● Exercise:
What you give back from the listing below should be an exact copy of the lines from the one with "Q65R, with no" down to the one with "Problem: How does Y8F affect the first helix?", and it should contain no pictures.

● Data in this exercise:

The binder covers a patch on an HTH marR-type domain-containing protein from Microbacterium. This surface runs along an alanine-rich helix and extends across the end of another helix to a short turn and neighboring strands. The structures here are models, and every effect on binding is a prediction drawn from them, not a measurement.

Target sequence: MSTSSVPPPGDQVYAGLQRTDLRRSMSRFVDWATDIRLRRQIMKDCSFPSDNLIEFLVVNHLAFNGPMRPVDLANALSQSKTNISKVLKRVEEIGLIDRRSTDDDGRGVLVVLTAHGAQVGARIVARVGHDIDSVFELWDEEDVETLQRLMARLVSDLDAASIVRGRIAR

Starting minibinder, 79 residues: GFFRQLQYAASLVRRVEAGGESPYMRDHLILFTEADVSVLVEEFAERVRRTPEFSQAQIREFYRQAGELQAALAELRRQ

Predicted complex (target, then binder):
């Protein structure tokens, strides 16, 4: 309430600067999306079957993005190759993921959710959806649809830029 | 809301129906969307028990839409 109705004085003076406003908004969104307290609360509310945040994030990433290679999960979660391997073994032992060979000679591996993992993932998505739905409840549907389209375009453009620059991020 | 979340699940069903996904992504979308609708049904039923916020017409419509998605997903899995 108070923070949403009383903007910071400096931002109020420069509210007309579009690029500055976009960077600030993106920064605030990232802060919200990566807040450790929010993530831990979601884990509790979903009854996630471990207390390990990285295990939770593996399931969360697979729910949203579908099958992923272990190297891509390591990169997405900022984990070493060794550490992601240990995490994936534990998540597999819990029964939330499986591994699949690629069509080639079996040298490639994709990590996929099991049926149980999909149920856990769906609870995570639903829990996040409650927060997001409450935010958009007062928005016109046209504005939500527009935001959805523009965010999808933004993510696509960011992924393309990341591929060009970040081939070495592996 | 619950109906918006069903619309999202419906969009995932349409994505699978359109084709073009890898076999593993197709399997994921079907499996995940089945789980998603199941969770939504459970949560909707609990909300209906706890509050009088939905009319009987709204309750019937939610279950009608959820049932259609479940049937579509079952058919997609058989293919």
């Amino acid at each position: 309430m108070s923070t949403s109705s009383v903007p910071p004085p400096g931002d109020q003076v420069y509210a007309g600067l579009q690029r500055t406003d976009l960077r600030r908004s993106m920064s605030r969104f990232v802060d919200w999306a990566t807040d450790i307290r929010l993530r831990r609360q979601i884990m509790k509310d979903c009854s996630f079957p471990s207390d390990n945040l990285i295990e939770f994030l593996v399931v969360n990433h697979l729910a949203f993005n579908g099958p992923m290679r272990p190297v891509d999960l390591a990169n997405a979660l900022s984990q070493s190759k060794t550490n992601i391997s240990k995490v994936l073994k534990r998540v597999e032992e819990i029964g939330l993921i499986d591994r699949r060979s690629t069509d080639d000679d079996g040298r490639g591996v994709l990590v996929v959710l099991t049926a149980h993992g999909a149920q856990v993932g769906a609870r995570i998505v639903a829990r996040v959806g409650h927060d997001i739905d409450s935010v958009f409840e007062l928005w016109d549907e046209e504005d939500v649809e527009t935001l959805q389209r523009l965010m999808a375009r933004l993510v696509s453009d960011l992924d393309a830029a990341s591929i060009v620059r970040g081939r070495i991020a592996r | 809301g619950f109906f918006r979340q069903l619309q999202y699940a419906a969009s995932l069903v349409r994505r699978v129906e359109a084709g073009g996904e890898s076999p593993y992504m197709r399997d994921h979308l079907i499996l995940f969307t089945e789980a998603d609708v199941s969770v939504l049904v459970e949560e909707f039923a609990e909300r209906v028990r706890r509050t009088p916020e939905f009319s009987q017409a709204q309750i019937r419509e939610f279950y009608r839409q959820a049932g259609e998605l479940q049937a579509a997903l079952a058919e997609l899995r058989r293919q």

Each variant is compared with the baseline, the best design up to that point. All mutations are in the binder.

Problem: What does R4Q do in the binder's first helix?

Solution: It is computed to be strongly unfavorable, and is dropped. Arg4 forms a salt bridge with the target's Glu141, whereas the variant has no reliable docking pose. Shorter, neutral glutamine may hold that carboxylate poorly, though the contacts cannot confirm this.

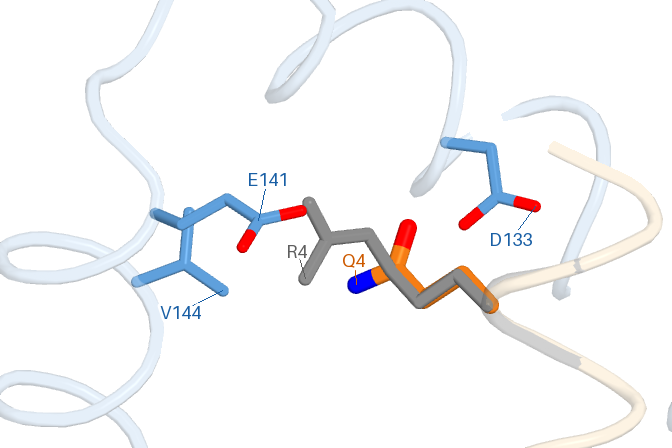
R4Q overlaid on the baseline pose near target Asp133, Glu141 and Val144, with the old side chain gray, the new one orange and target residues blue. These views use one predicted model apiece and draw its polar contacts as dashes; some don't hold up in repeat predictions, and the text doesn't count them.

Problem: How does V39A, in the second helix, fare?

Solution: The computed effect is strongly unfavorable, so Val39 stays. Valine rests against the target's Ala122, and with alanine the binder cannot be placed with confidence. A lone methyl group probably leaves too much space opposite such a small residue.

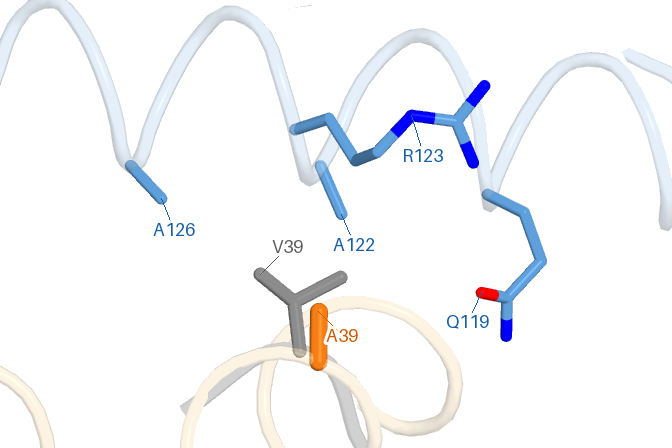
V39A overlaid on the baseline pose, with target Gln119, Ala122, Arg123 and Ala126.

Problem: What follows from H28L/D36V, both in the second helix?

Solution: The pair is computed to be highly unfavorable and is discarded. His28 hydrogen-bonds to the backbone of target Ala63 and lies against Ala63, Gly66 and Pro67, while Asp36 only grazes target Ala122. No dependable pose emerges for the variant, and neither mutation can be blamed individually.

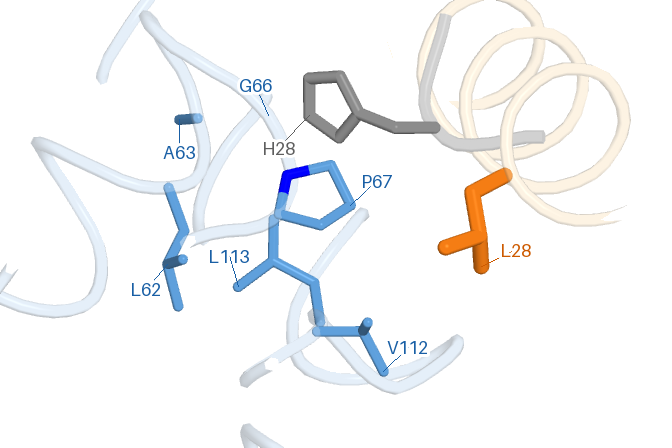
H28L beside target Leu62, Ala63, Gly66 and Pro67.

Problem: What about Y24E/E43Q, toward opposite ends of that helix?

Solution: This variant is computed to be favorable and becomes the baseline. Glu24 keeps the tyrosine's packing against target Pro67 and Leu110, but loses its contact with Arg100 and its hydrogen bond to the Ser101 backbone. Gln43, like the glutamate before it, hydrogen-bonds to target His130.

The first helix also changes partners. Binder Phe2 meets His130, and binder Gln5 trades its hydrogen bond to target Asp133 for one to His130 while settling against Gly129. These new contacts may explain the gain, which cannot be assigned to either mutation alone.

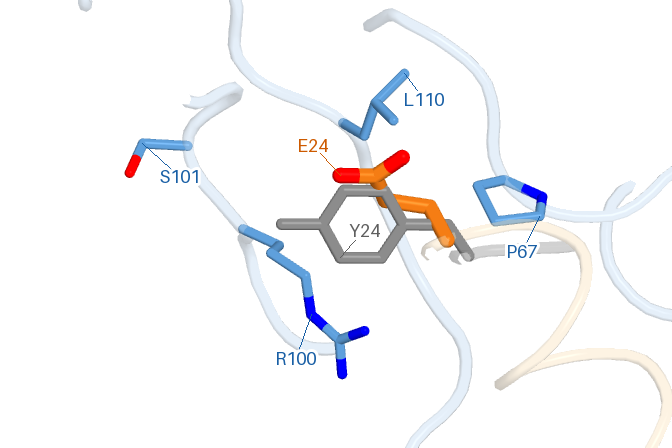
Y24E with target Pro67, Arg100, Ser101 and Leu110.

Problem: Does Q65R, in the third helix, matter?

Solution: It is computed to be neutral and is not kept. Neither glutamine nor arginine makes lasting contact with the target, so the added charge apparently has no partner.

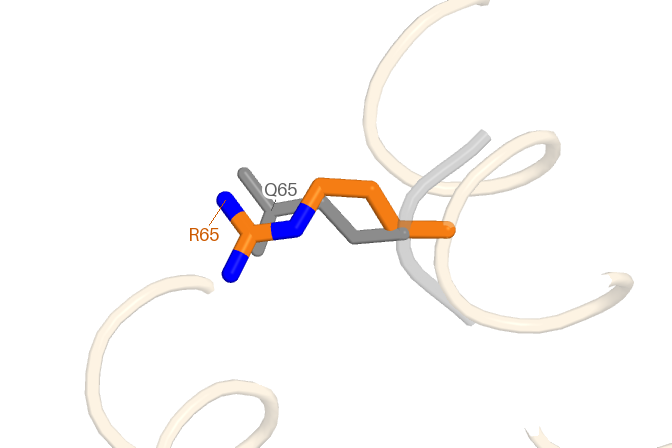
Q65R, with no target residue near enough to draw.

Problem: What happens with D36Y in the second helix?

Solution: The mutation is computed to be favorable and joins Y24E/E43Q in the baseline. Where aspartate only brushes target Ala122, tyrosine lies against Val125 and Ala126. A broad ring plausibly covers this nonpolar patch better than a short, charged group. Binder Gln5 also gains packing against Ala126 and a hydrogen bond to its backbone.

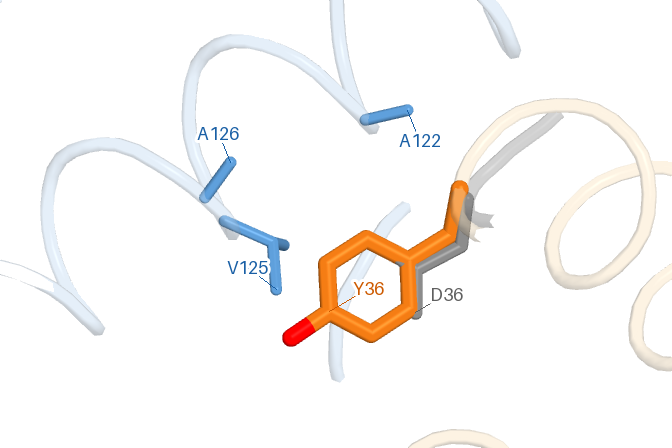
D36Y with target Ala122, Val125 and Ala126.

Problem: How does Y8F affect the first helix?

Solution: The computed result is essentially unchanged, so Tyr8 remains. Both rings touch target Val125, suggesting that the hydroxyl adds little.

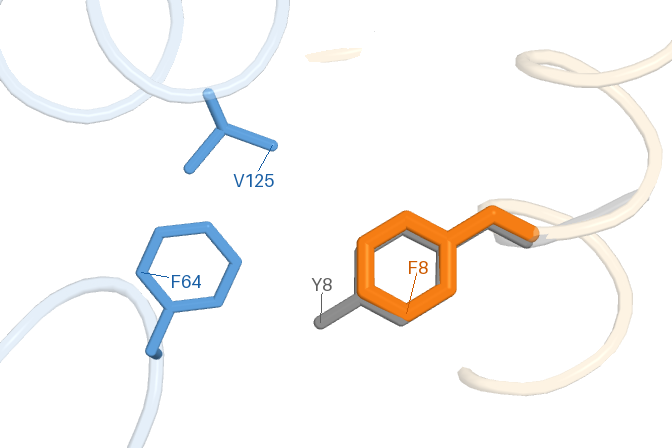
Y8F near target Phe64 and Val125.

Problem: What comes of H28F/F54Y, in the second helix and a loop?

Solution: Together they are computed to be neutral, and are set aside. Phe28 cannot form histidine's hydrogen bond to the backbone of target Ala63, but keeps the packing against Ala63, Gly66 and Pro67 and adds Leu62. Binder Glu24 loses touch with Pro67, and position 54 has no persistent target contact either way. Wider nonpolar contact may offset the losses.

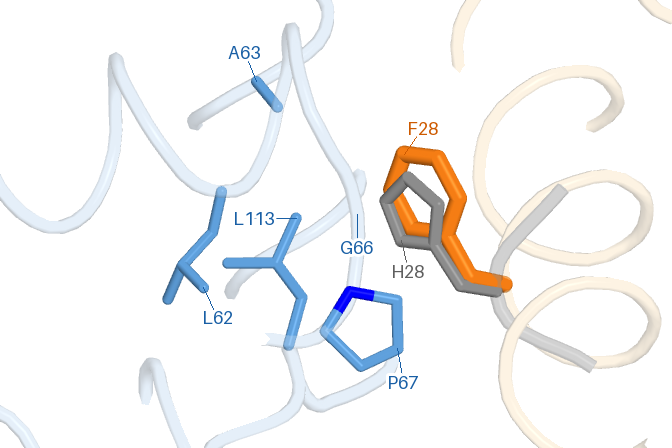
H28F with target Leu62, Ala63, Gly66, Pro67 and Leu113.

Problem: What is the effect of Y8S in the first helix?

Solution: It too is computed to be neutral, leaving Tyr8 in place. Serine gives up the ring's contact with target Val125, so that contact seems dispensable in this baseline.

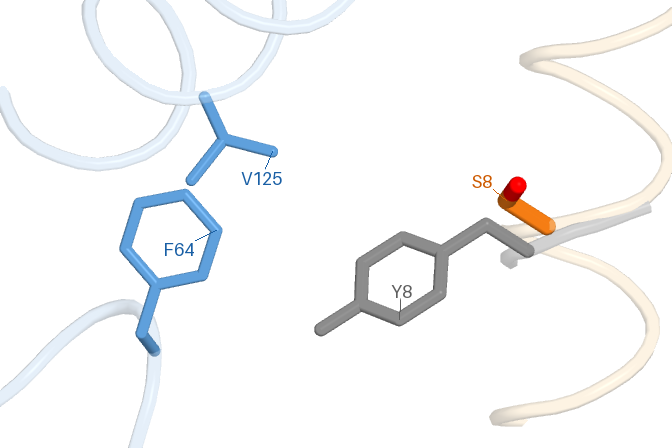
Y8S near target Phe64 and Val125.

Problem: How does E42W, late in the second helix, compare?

● Exercise solution:
Q65R, with no target residue near enough to draw.

Problem: What happens with D36Y in the second helix?

Solution: The mutation is computed to be favorable and joins Y24E/E43Q in the baseline. Where aspartate only brushes target Ala122, tyrosine lies against Val125 and Ala126. A broad ring plausibly covers this nonpolar patch better than a short, charged group. Binder Gln5 also gains packing against Ala126 and a hydrogen bond to its backbone.

D36Y with target Ala122, Val125 and Ala126.

Problem: How does Y8F affect the first helix?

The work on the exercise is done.